Task details:
Restate the entries word for word and skip every image.
-.-.-
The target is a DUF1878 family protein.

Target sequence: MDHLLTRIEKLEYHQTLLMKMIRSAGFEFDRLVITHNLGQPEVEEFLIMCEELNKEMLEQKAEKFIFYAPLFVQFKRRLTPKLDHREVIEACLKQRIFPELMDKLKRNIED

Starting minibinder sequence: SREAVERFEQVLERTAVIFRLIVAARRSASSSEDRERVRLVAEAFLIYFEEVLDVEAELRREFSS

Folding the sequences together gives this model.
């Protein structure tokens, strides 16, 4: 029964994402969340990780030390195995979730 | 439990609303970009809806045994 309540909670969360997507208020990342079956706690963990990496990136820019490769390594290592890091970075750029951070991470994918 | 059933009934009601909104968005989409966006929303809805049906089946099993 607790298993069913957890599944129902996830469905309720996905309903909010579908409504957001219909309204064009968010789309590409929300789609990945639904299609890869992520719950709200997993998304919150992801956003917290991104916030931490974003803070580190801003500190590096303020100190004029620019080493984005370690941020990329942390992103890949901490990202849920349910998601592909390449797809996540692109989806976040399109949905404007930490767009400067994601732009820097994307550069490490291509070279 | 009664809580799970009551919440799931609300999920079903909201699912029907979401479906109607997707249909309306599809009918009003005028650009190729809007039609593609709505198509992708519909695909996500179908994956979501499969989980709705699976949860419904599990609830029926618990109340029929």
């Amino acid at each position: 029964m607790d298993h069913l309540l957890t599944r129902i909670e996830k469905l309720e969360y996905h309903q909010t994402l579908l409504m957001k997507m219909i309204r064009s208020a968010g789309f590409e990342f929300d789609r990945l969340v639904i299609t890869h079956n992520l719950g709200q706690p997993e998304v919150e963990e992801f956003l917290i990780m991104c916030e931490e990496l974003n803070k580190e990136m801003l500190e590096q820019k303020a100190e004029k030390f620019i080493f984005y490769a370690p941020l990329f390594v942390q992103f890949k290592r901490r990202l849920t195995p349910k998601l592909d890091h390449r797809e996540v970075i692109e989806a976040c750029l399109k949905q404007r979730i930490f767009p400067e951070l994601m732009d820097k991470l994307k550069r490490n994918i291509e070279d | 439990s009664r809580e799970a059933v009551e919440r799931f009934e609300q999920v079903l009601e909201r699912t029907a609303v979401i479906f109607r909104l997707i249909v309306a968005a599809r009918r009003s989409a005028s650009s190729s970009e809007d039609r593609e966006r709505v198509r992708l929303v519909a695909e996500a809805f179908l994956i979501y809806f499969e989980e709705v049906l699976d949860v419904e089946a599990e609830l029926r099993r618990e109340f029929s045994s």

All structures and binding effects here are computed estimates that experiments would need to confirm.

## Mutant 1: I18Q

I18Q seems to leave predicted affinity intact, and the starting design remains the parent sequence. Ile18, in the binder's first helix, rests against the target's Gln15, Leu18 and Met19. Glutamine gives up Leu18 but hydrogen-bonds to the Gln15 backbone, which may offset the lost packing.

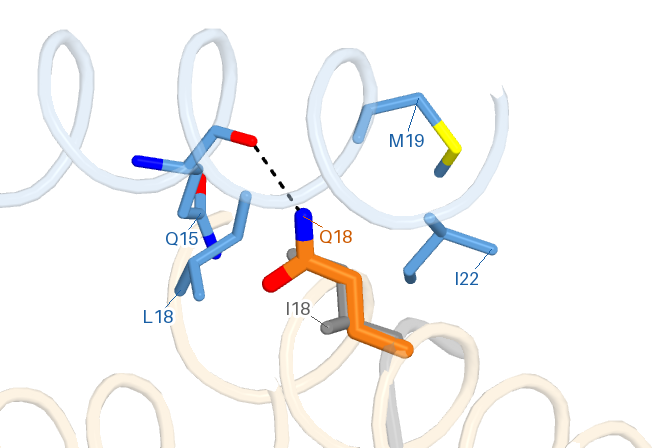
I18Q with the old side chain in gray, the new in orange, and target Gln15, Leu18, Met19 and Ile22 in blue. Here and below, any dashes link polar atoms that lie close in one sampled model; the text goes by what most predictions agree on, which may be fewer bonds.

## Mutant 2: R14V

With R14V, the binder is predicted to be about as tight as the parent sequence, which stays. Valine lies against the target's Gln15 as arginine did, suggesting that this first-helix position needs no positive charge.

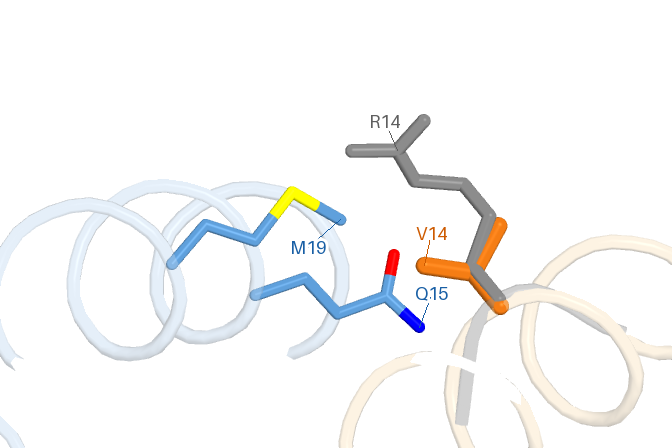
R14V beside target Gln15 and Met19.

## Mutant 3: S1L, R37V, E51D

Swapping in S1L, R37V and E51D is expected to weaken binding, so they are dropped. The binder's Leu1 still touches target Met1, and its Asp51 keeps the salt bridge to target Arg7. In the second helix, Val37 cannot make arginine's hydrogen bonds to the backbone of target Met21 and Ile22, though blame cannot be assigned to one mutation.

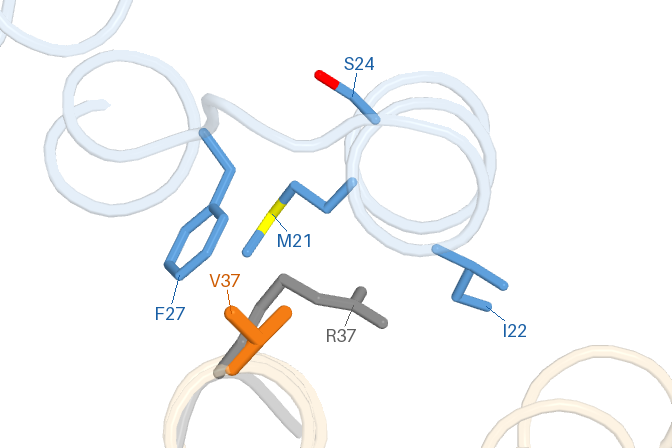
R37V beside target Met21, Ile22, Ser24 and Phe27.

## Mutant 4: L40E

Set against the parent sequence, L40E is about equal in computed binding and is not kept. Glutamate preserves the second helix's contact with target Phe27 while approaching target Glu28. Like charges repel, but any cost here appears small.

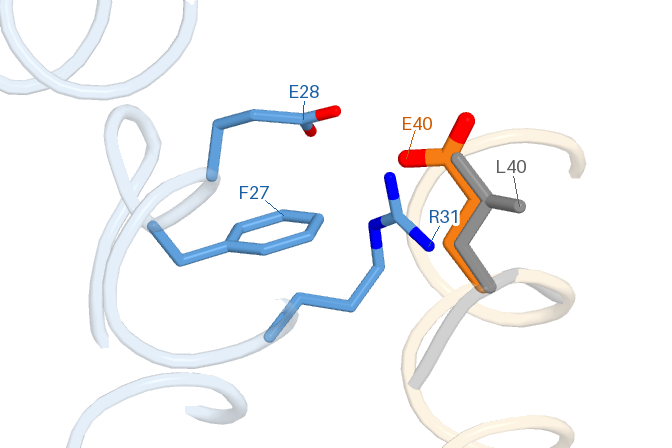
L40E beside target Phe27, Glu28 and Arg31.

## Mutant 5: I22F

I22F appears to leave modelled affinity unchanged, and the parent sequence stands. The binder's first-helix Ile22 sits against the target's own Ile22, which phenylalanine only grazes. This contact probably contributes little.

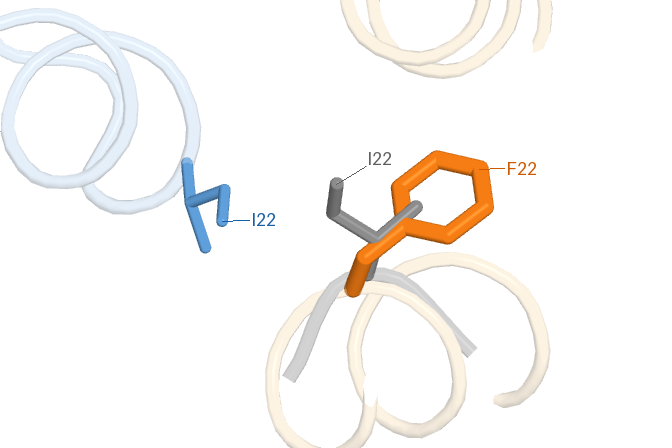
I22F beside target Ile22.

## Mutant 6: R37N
-.-.-
Result of this exercise:
The target is a DUF1878 family protein.

Target sequence: MDHLLTRIEKLEYHQTLLMKMIRSAGFEFDRLVITHNLGQPEVEEFLIMCEELNKEMLEQKAEKFIFYAPLFVQFKRRLTPKLDHREVIEACLKQRIFPELMDKLKRNIED

Starting minibinder sequence: SREAVERFEQVLERTAVIFRLIVAARRSASSSEDRERVRLVAEAFLIYFEEVLDVEAELRREFSS

Folding the sequences together gives this model.
């Protein structure tokens, strides 16, 4: 029964994402969340990780030390195995979730 | 439990609303970009809806045994 309540909670969360997507208020990342079956706690963990990496990136820019490769390594290592890091970075750029951070991470994918 | 059933009934009601909104968005989409966006929303809805049906089946099993 607790298993069913957890599944129902996830469905309720996905309903909010579908409504957001219909309204064009968010789309590409929300789609990945639904299609890869992520719950709200997993998304919150992801956003917290991104916030931490974003803070580190801003500190590096303020100190004029620019080493984005370690941020990329942390992103890949901490990202849920349910998601592909390449797809996540692109989806976040399109949905404007930490767009400067994601732009820097994307550069490490291509070279 | 009664809580799970009551919440799931609300999920079903909201699912029907979401479906109607997707249909309306599809009918009003005028650009190729809007039609593609709505198509992708519909695909996500179908994956979501499969989980709705699976949860419904599990609830029926618990109340029929």
């Amino acid at each position: 029964m607790d298993h069913l309540l957890t599944r129902i909670e996830k469905l309720e969360y996905h309903q909010t994402l579908l409504m957001k997507m219909i309204r064009s208020a968010g789309f590409e990342f929300d789609r990945l969340v639904i299609t890869h079956n992520l719950g709200q706690p997993e998304v919150e963990e992801f956003l917290i990780m991104c916030e931490e990496l974003n803070k580190e990136m801003l500190e590096q820019k303020a100190e004029k030390f620019i080493f984005y490769a370690p941020l990329f390594v942390q992103f890949k290592r901490r990202l849920t195995p349910k998601l592909d890091h390449r797809e996540v970075i692109e989806a976040c750029l399109k949905q404007r979730i930490f767009p400067e951070l994601m732009d820097k991470l994307k550069r490490n994918i291509e070279d | 439990s009664r809580e799970a059933v009551e919440r799931f009934e609300q999920v079903l009601e909201r699912t029907a609303v979401i479906f109607r909104l997707i249909v309306a968005a599809r009918r009003s989409a005028s650009s190729s970009e809007d039609r593609e966006r709505v198509r992708l929303v519909a695909e996500a809805f179908l994956i979501y809806f499969e989980e709705v049906l699976d949860v419904e089946a599990e609830l029926r099993r618990e109340f029929s045994s």

All structures and binding effects here are computed estimates that experiments would need to confirm.

## Mutant 1: I18Q

I18Q seems to leave predicted affinity intact, and the starting design remains the parent sequence. Ile18, in the binder's first helix, rests against the target's Gln15, Leu18 and Met19. Glutamine gives up Leu18 but hydrogen-bonds to the Gln15 backbone, which may offset the lost packing.

I18Q with the old side chain in gray, the new in orange, and target Gln15, Leu18, Met19 and Ile22 in blue. Here and below, any dashes link polar atoms that lie close in one sampled model; the text goes by what most predictions agree on, which may be fewer bonds.

## Mutant 2: R14V

With R14V, the binder is predicted to be about as tight as the parent sequence, which stays. Valine lies against the target's Gln15 as arginine did, suggesting that this first-helix position needs no positive charge.

R14V beside target Gln15 and Met19.

## Mutant 3: S1L, R37V, E51D

Swapping in S1L, R37V and E51D is expected to weaken binding, so they are dropped. The binder's Leu1 still touches target Met1, and its Asp51 keeps the salt bridge to target Arg7. In the second helix, Val37 cannot make arginine's hydrogen bonds to the backbone of target Met21 and Ile22, though blame cannot be assigned to one mutation.

R37V beside target Met21, Ile22, Ser24 and Phe27.

## Mutant 4: L40E

Set against the parent sequence, L40E is about equal in computed binding and is not kept. Glutamate preserves the second helix's contact with target Phe27 while approaching target Glu28. Like charges repel, but any cost here appears small.

L40E beside target Phe27, Glu28 and Arg31.

## Mutant 5: I22F

I22F appears to leave modelled affinity unchanged, and the parent sequence stands. The binder's first-helix Ile22 sits against the target's own Ile22, which phenylalanine only grazes. This contact probably contributes little.

I22F beside target Ile22.

## Mutant 6: R37N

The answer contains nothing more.